Все это, конечно, стало известно мне впоследствии, тогда же я был в полном неведении, был ошеломлен роскошной передней с зеркалами да и самим видом журналиста, седая грива которого была мне знакома по фотографии. Повторяю, журналист, судя по тому, что он сам хотел скрыться от нас, ныне в опеке со стороны не нуждался и если подчинялся в этом смысле жене, то явно не без тайной мысли переложить на нее нравственную ответственность за свое решение прекратить финансовую помощь реабилитированным. Тут, как оказалось, много сделал также и Висовин, написавший журналисту письмо, в котором просил более не присылать ему денег, и, возможно, даже позволивший себе намеки относительно истинных целей, на которые эти деньги употребляются. Подробностей мы, конечно, в тот момент, стоя в передней, не знали, но в общих чертах даже и я некий поворот в отношении к нам журналиста осознал. Тем более, не сомневаюсь, засек его и Щусев.

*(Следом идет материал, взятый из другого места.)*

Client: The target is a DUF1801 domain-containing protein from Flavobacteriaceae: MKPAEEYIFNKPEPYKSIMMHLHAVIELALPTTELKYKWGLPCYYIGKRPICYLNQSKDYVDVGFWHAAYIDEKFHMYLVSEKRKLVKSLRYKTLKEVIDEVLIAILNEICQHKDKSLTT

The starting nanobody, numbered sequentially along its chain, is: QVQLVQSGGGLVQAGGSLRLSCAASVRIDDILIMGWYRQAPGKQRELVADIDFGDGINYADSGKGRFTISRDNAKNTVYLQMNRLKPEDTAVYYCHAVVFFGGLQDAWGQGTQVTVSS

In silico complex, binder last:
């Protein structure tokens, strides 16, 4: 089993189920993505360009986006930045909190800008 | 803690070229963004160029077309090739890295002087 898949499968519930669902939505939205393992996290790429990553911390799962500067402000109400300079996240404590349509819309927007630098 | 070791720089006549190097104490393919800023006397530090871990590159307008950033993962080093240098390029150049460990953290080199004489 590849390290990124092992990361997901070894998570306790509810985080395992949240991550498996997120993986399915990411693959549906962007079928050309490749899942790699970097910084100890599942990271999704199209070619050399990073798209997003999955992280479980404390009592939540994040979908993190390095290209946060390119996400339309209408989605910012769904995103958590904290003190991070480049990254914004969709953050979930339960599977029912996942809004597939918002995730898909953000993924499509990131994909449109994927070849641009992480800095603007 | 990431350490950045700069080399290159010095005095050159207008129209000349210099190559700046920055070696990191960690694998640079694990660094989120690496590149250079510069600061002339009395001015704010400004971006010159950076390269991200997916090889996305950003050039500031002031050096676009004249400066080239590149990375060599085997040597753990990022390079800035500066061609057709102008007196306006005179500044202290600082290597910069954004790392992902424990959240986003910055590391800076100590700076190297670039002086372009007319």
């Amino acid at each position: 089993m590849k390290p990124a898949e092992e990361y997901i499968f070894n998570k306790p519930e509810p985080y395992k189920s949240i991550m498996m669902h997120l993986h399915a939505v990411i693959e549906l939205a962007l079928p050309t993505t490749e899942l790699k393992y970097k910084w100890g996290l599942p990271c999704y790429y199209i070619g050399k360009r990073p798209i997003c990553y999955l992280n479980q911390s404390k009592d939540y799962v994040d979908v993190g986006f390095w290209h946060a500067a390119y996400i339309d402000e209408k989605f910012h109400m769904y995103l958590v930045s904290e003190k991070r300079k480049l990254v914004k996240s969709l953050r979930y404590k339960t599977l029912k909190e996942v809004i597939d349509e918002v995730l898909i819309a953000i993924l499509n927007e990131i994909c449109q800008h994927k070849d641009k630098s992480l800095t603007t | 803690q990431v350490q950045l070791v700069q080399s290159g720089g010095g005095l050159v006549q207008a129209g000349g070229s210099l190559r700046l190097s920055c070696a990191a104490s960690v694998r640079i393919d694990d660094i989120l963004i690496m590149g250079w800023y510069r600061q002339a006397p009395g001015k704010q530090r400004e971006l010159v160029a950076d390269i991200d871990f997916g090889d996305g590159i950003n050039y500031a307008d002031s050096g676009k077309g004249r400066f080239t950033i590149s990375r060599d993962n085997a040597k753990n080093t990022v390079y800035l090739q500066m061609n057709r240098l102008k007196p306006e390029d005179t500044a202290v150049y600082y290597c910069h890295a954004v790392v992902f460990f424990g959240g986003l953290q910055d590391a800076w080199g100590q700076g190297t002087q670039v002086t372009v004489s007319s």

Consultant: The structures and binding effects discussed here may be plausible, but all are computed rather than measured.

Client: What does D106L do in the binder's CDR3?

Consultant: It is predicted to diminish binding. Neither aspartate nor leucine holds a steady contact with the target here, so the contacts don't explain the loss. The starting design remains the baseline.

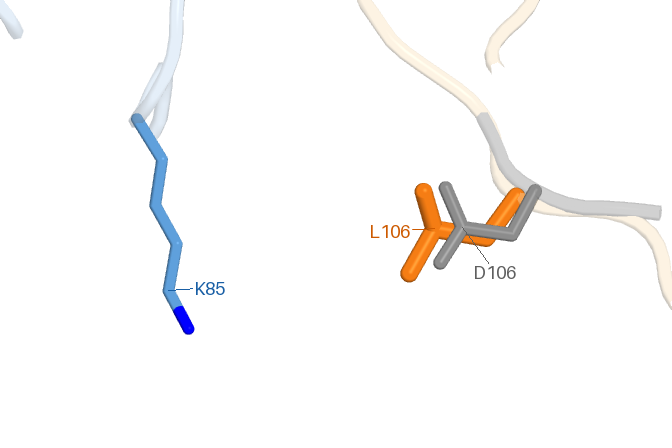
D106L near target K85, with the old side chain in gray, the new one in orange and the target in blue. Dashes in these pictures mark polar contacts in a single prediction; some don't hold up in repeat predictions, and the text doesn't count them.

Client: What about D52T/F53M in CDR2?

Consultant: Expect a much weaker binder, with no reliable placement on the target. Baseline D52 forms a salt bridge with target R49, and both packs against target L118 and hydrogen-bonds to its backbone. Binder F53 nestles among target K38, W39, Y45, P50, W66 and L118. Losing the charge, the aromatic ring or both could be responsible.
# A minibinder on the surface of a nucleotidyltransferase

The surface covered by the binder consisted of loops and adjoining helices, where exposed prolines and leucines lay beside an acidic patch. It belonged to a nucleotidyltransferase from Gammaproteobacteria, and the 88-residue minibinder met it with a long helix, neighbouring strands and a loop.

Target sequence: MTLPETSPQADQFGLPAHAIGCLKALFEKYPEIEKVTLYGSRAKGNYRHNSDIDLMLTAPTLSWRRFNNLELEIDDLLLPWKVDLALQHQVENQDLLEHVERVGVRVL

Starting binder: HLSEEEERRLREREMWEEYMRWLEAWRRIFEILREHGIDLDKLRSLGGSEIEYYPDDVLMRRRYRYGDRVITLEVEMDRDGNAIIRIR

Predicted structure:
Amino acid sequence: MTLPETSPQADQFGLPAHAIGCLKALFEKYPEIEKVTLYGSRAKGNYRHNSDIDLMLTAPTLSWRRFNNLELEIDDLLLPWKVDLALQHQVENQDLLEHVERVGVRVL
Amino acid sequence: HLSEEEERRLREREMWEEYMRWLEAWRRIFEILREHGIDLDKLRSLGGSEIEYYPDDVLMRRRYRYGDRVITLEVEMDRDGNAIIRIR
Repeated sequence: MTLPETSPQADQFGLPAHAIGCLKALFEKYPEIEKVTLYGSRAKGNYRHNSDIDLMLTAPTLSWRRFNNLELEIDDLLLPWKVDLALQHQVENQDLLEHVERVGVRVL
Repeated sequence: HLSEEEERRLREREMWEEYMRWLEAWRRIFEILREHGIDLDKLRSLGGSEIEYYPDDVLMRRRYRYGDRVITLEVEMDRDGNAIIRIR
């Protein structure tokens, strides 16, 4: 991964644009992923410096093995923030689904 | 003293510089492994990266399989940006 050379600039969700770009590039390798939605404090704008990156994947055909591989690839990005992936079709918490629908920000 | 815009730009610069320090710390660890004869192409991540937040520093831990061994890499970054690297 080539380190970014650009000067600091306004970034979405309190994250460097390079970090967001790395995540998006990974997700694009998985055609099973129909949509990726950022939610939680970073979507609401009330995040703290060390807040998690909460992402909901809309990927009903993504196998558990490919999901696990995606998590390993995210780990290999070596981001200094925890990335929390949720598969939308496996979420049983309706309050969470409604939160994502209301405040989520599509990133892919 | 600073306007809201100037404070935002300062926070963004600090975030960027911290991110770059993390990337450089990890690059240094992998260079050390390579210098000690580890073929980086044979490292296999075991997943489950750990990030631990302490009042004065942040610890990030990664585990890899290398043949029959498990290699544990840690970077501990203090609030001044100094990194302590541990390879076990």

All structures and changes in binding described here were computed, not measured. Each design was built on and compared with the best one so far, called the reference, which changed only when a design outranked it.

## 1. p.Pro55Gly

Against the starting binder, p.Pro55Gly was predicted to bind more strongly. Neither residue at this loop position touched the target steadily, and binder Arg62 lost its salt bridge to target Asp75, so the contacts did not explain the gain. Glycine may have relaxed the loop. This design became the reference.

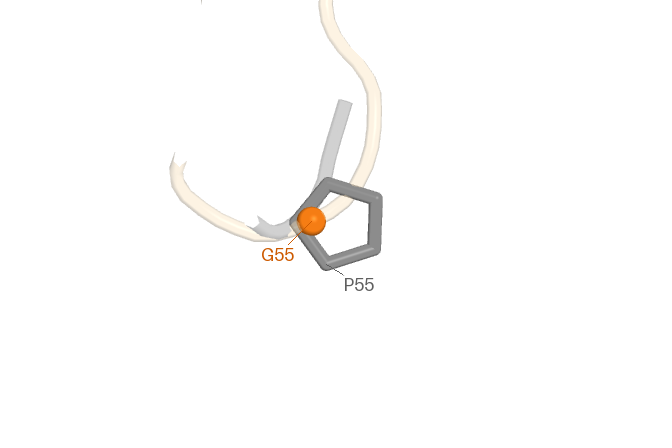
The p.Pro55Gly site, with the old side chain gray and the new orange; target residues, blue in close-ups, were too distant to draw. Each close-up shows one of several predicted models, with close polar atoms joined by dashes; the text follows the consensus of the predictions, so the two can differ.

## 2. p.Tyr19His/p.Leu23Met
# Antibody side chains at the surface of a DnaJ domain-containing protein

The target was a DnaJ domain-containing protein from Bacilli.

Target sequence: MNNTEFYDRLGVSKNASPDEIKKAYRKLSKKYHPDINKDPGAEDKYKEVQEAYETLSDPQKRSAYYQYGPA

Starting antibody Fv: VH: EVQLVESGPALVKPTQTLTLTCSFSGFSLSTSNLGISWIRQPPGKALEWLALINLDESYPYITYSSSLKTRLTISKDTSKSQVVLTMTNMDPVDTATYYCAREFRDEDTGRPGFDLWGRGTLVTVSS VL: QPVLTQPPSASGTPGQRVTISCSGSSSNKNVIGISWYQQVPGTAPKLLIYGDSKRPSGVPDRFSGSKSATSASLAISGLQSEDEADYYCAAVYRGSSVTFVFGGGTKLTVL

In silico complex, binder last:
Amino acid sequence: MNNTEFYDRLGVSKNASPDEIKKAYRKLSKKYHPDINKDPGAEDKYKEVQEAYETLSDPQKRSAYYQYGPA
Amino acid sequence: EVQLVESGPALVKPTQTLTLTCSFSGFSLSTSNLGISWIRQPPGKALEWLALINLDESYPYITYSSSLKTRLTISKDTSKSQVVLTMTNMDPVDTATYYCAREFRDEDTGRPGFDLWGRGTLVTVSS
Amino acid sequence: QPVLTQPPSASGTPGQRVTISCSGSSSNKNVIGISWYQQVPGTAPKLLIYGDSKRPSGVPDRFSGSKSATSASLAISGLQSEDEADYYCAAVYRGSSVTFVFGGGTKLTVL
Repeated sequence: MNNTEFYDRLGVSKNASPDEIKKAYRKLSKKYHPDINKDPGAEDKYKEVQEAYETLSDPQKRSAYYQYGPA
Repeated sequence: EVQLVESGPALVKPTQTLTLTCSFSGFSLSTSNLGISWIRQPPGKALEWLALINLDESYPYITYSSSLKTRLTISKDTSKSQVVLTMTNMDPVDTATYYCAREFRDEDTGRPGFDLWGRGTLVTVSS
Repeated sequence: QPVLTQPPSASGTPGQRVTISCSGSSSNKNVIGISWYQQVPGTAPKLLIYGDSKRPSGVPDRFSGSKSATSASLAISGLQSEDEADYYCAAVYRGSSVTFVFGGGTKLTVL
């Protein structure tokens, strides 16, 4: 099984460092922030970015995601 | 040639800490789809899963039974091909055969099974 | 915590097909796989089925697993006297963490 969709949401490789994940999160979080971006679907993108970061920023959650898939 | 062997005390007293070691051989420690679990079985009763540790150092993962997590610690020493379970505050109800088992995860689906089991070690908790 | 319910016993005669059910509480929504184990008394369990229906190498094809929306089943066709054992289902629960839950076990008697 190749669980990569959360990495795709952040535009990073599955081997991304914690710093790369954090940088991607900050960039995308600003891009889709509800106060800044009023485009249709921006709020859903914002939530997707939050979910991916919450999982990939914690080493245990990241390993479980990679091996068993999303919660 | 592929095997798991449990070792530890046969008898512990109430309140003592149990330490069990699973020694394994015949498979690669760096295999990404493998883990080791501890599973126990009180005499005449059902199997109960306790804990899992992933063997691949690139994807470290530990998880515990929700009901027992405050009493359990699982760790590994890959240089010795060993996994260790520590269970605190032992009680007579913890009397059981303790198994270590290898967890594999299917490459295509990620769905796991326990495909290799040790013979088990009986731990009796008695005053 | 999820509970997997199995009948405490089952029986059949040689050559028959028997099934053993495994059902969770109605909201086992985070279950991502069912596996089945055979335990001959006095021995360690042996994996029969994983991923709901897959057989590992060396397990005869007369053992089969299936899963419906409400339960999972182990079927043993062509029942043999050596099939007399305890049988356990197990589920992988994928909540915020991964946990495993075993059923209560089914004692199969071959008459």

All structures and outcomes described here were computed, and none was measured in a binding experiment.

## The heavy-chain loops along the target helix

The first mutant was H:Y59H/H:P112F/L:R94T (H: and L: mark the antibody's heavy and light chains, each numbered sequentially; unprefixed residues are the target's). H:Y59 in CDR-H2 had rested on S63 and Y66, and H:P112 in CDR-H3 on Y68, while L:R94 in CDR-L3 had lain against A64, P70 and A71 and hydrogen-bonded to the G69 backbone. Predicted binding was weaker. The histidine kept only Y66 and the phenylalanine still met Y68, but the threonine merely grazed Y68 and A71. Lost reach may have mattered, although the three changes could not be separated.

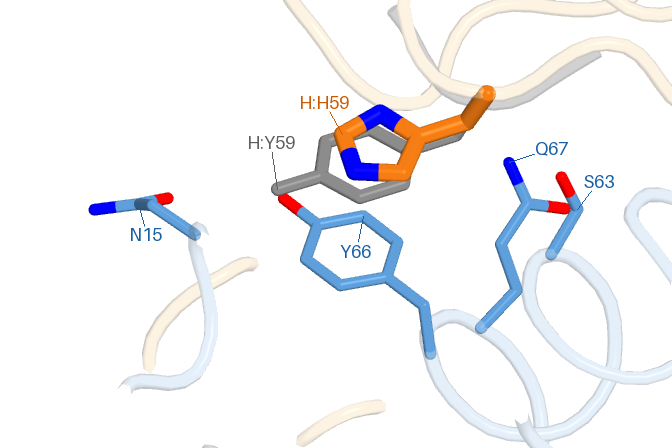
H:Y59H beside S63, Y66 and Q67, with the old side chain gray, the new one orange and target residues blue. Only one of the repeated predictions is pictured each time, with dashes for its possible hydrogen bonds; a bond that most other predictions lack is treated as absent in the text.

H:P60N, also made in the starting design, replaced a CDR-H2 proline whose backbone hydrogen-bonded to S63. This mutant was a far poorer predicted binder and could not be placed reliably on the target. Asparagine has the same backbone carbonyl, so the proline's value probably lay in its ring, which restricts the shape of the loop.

– А вот и вы, – сказал Щусев и, буквально оттолкнув домработницу, прошел вглубь квартиры к журналисту.

Как выяснилось (вообще многое почерпнуто потом из рассказов самого действующего лица либо его близких и мной переработано), итак, как выяснилось, в последнее время, с новым поворотом от долга к анализу и созерцанию, журналист редко бывал добр и растерян перед напором, как прежде, а чаще остер и насмешлив, однако болезнь Коли выбила его из колеи и в какой-то степени напомнила о долге и ошибках. Так что Щусева, после того как обман не удался, журналист встретил доброй, растерянной, задумчивой улыбкой, почти такой же, какой он ответил в свое время на пощечину Висовина. Эта улыбка (пассивная улыбка, чем она резко отличалась от циничной активной улыбки после третьей пощечины), эта улыбка была последним, что я увидел, ибо домработница Клава, очевидно по простоте своего сознания, в сложившейся ситуации прежде всего рассудила, что с одним будет справиться легче, чем с двумя, и, воспользовавшись моей нерешительной позой на пороге у открытой двери, вдруг сильно схватила меня привыкшими к физическому труду руками и при этом, не стесняясь, прижалась ко мне своей довольно упругой грудью деревенской бабы. Я не успел ничего сообразить, как от сильного, мужского толчка оказался на площадке. Дверь передо мной захлопнулась, и мы со Щусевым были таким образом отрезаны друг от друга. Первоначально я растерялся и хотел даже уйти, но все-таки потоптался еще минуту-другую у двери, и весьма кстати, ибо дверь вскоре распахнулась и я увидел женщину, которая наглядно демонстрировала, как годы и страдания могут впоследствии видоизменить Машу.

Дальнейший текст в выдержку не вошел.